= Preissmann's theorem =

Restricts the possible topology of a negatively curved compact Riemannian manifold

In Riemannian geometry, a field of mathematics, Preissmann's theorem is a statement that restricts the possible topology of a negatively curved compact Riemannian manifold. It is named for Alexandre Preissmann, who published a proof in 1943.

==Preissmann's theorem==
Consider a closed manifold with a Riemannian metric of negative sectional curvature. Preissmann's theorem states that every non-trivial abelian subgroup of the fundamental group must be isomorphic to the additive group of integers, ℤ. This can loosely be interpreted as saying that the fundamental group of such a manifold must be highly nonabelian. Moreover, the fundamental group itself cannot be abelian.

As an example, Preissmann's theorem implies that the n-dimensional torus admits no Riemannian metric of strictly negative sectional curvature. More generally, the product of two closed manifolds of positive dimensions does not admit a Riemannian metric of strictly negative sectional curvature.

The standard proof of Preissmann's theorem deals with the constraints that negative curvature makes on the lengths and angles of geodesics. However, it may also be proved by techniques of partial differential equations, as a direct corollary of James Eells and Joseph Sampson's foundational theorem on harmonic maps.

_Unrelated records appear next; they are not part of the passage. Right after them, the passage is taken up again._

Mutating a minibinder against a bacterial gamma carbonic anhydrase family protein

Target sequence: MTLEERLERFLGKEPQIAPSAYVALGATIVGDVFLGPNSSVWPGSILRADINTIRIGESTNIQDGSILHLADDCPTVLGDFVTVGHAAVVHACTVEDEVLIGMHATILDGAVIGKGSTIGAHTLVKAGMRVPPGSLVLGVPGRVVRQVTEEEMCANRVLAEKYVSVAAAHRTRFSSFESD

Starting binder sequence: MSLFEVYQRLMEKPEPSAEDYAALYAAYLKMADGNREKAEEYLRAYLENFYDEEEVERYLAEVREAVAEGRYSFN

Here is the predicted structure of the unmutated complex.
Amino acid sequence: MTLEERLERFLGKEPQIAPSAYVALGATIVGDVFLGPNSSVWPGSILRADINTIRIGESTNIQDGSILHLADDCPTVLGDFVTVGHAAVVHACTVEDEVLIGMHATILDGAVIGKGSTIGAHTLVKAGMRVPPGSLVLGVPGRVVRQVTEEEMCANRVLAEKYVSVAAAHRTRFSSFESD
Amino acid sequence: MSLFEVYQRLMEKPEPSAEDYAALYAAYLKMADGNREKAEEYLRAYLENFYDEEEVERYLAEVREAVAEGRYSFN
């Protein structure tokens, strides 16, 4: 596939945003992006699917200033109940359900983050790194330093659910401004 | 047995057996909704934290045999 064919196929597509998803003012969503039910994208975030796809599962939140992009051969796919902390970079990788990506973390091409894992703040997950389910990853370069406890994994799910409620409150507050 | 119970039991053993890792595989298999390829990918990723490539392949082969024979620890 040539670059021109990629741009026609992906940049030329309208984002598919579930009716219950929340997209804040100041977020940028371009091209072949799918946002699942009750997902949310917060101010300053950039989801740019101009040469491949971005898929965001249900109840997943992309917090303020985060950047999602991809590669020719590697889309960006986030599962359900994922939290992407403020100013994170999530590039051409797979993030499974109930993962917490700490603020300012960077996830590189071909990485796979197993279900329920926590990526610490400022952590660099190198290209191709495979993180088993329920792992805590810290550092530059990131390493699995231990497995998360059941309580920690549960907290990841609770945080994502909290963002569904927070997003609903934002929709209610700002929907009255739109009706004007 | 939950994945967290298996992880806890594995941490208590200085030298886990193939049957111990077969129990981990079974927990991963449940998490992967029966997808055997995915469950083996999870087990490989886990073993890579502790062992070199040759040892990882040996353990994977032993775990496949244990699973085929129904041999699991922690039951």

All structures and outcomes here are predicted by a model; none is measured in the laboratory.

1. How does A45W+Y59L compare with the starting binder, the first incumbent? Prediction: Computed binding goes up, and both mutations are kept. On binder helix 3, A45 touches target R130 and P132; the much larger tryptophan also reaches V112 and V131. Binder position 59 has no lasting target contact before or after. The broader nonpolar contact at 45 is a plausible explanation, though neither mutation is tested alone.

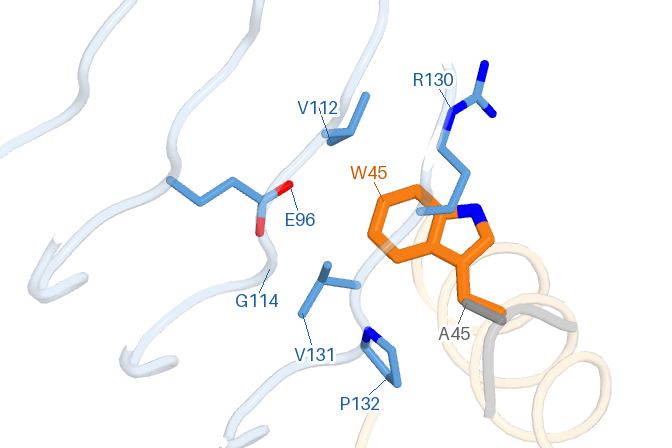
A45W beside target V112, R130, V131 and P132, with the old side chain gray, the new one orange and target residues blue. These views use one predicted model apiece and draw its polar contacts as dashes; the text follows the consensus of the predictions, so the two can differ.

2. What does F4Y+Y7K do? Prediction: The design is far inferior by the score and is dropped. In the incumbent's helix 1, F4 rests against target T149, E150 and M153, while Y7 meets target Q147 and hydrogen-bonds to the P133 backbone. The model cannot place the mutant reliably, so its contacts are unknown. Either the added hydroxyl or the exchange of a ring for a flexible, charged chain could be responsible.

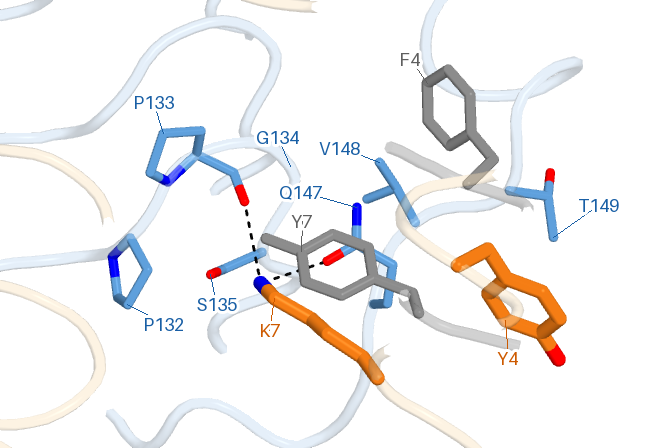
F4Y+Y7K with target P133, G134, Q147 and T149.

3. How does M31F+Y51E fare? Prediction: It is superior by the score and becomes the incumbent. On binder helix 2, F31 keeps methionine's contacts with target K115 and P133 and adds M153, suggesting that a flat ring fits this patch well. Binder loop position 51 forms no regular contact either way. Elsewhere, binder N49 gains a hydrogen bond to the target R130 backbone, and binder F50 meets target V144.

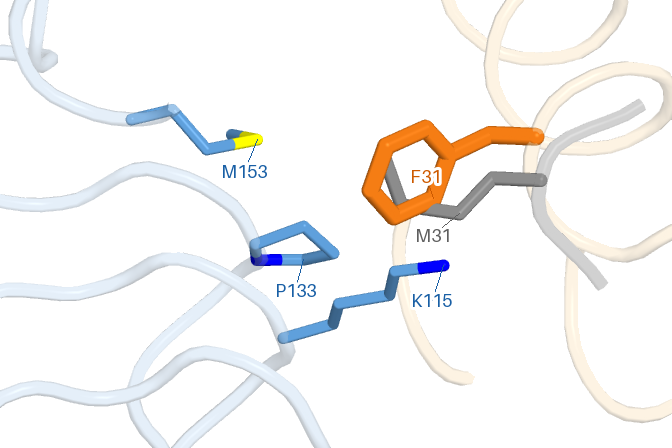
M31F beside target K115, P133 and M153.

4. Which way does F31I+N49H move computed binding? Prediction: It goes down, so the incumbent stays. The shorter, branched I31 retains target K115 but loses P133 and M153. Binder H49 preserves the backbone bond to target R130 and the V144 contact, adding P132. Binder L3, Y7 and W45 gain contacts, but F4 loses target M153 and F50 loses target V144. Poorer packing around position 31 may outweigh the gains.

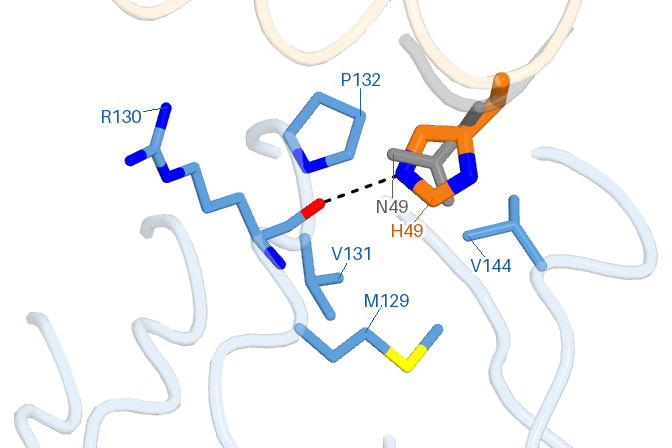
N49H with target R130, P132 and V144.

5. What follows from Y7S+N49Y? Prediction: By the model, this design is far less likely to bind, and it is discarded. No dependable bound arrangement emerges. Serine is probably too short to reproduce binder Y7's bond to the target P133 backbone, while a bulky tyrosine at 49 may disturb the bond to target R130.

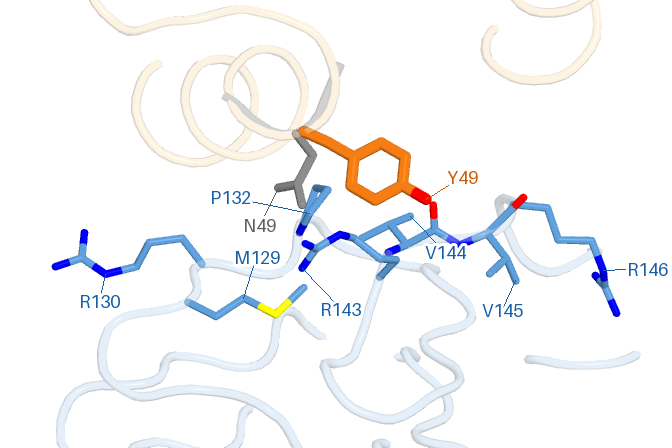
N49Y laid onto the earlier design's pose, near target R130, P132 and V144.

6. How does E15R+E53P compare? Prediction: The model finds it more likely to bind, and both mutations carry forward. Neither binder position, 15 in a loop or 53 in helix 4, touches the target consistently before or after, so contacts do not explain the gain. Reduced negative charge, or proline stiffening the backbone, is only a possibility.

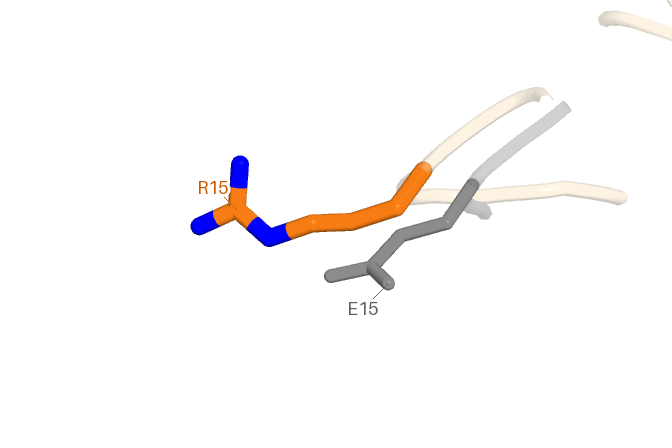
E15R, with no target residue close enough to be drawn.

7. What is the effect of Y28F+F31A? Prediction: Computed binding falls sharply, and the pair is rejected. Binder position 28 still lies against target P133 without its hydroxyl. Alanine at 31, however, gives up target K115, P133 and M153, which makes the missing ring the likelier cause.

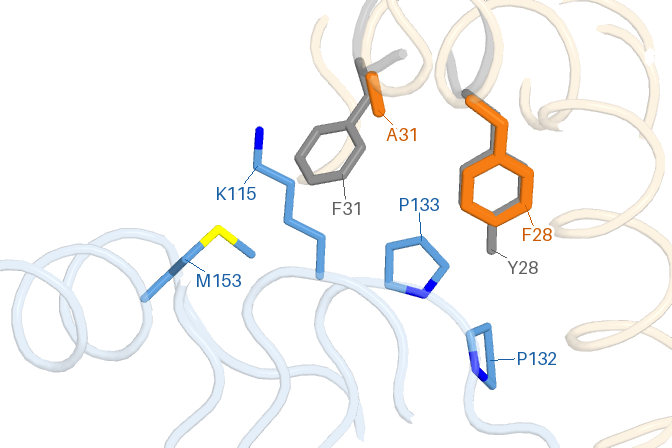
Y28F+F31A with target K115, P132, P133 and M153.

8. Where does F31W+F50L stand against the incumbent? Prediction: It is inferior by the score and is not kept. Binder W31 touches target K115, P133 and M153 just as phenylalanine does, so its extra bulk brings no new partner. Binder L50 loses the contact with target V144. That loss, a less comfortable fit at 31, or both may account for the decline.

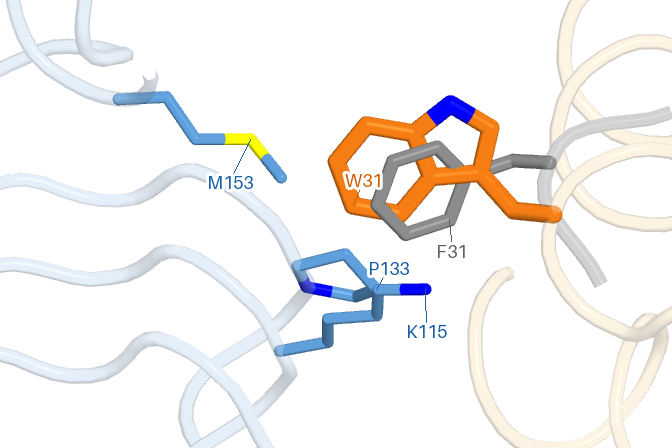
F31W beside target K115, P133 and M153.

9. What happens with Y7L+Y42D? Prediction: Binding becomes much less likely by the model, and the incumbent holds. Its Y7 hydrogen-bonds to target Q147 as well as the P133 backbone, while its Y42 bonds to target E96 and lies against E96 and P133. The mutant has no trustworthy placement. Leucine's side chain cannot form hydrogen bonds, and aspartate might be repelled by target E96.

Preissmann's theorem is a special case of Gromov's classification of subgroups in hyperbolic groups. Indeed, the fundamental group of a compact manifold of negative sectional curvature is torsion-free, and its action on the universal cover of the manifold implies that it is a Gromov-hyperbolic group (the universal cover itself is CAT(-ε) for some ε > 0, hence a Gromov-hyperbolic space). Hence its infinite abelian subgroups are virtually isomorphic to ℤ, and since they are torsion-free they are isomorphic to ℤ.

==Flat torus theorem==
Preissmann's theorem may be viewed as a special case of the more powerful flat torus theorem obtained by Detlef Gromoll and Joseph A. Wolf, and independently by Blaine Lawson and Shing-Tung Yau. This establishes that, under nonpositivity of the sectional curvature, abelian subgroups of the fundamental group are represented by geometrically special submanifolds: totally geodesic isometric immersions of a flat torus.

There is a well-developed theory of Alexandrov spaces which extends the theory of upper bounds on sectional curvature to the context of metric spaces. The flat torus theorem, along with the special case of Preissmann's theorem, can be put into this broader context.